Although he made no further original discoveries, Mayo retained his interest in neurology. In his Outlines of Human Physiology, he gave “an extension of the original law respecting the place of origin of the nerves” He published a pamphlet on the Powers of the Roots of the Nerves in 1837 in reply to R. D. Grainger’s Observations on the Structure and Function of the Spinal Cord; Mayo described this as a restatement of his views after conversations with Grainger. In an appendix, he discussed recent demonstrations of hypnotism, “magnetic sleep.” by Baron Dupotet and concluded that “persons susceptible of it may be thrown into a kind of trance by the influence of imagination excited through the senses.” He also anticipated a possible value for anesthetizing a patient before “a surgical operation of little severity.” He did not discuss Bell’s claims, but recorded the highest regard for Magendie’s results and integrity.
Quotations:
“Nerves, it was discovered by the independent researches of Sir C. Bell, M. Magendie, and myself (each having contributed his separate share to the result) are of two kinds only, one sentient, the other voluntary.”
"Dr. Marshall Hall, who invented the term ’reflex action,’ has followed out the idea with great diligence, showing fresh instances parallel to my own, which I reduced to one theory in 1823."
"Survey of the nervous system and the reflections to which it gave rise did not elicit much that is new, yet display what has been discovered with new distinctness and force."

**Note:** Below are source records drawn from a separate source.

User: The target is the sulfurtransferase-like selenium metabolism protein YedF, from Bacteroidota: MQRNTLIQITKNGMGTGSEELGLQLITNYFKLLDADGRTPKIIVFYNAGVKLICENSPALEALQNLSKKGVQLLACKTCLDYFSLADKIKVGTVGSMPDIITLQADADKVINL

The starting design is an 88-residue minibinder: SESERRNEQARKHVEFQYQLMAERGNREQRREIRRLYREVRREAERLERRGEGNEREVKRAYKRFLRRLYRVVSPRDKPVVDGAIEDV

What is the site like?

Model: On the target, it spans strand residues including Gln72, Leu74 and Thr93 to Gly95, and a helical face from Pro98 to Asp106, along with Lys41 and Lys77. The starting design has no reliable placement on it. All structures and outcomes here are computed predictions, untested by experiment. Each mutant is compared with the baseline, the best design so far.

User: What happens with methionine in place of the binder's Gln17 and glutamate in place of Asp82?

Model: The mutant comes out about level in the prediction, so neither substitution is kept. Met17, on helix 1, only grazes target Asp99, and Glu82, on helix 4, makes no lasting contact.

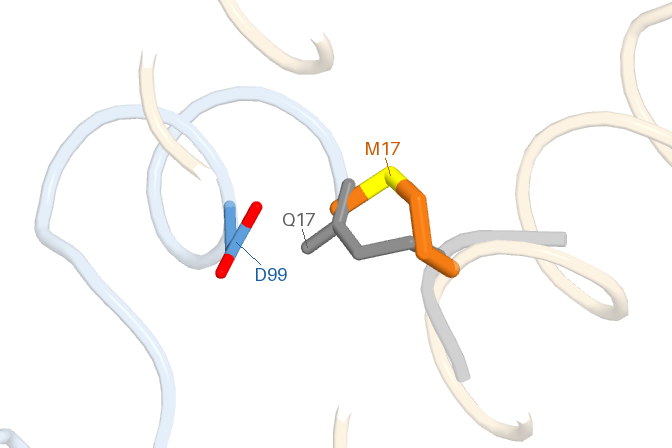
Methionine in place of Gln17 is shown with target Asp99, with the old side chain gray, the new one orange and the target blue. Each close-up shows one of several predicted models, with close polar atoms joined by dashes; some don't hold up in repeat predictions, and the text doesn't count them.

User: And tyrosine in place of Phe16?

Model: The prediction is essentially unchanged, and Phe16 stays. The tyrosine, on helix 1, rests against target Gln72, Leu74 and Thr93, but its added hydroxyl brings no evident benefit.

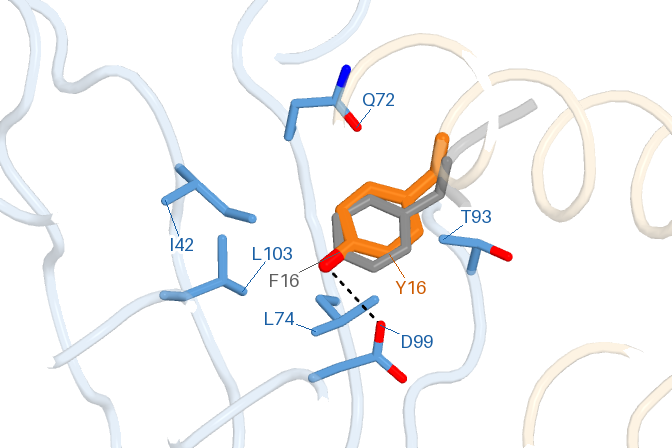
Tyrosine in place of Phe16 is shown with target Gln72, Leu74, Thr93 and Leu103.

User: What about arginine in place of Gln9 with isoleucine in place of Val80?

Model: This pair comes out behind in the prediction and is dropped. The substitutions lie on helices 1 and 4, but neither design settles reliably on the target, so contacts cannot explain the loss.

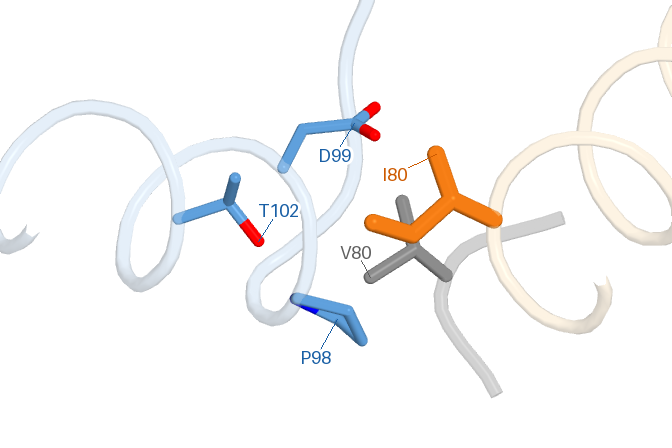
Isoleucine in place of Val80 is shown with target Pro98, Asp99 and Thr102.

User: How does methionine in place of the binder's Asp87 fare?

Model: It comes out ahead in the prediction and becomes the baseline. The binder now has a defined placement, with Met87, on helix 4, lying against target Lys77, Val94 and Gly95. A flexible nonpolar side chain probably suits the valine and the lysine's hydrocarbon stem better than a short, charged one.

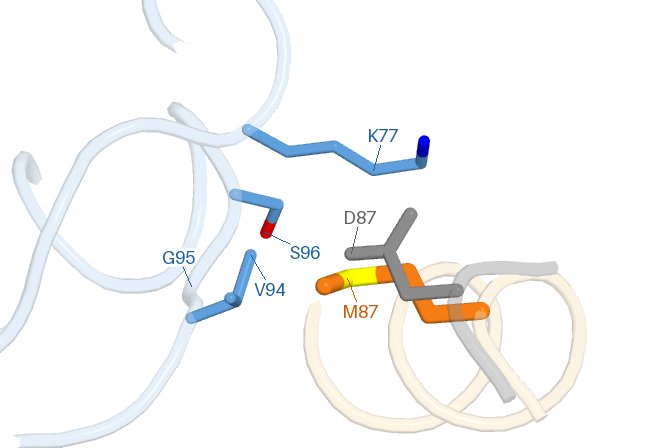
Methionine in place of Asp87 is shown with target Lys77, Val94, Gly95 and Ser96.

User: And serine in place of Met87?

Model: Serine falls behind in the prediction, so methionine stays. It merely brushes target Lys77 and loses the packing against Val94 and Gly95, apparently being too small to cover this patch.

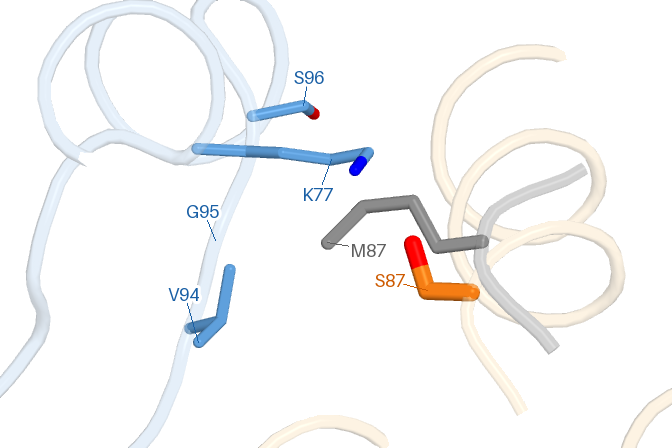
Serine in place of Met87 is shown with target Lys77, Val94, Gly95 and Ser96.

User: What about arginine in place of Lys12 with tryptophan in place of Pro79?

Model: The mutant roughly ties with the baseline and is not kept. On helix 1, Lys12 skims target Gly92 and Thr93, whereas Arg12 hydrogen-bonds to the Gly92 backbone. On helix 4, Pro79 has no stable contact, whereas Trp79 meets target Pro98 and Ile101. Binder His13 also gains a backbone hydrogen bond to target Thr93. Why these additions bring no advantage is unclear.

Quotes from others about the person
"Mayo was the first in enunciating the positive doctrine that the portio dura is the nerve of voluntary motion for the face, and the fifth nerve, the nerve of common sensation to the same. It is true there are certain passages in Sir Charles Bell's treatise in 1821 which make it difficult to conceive how he could have missed the truth, whilst there are other passages which show positively that he did miss it. Meanwhile, Mayo's statement and claim in 1822 were clear, precise, and unmistakable." - Robert Druitt, English medical writer
Herbert Mayo married Jessica Matilda, daughter of Samuel James Arnold, the dramatist. They had one son and two daughters.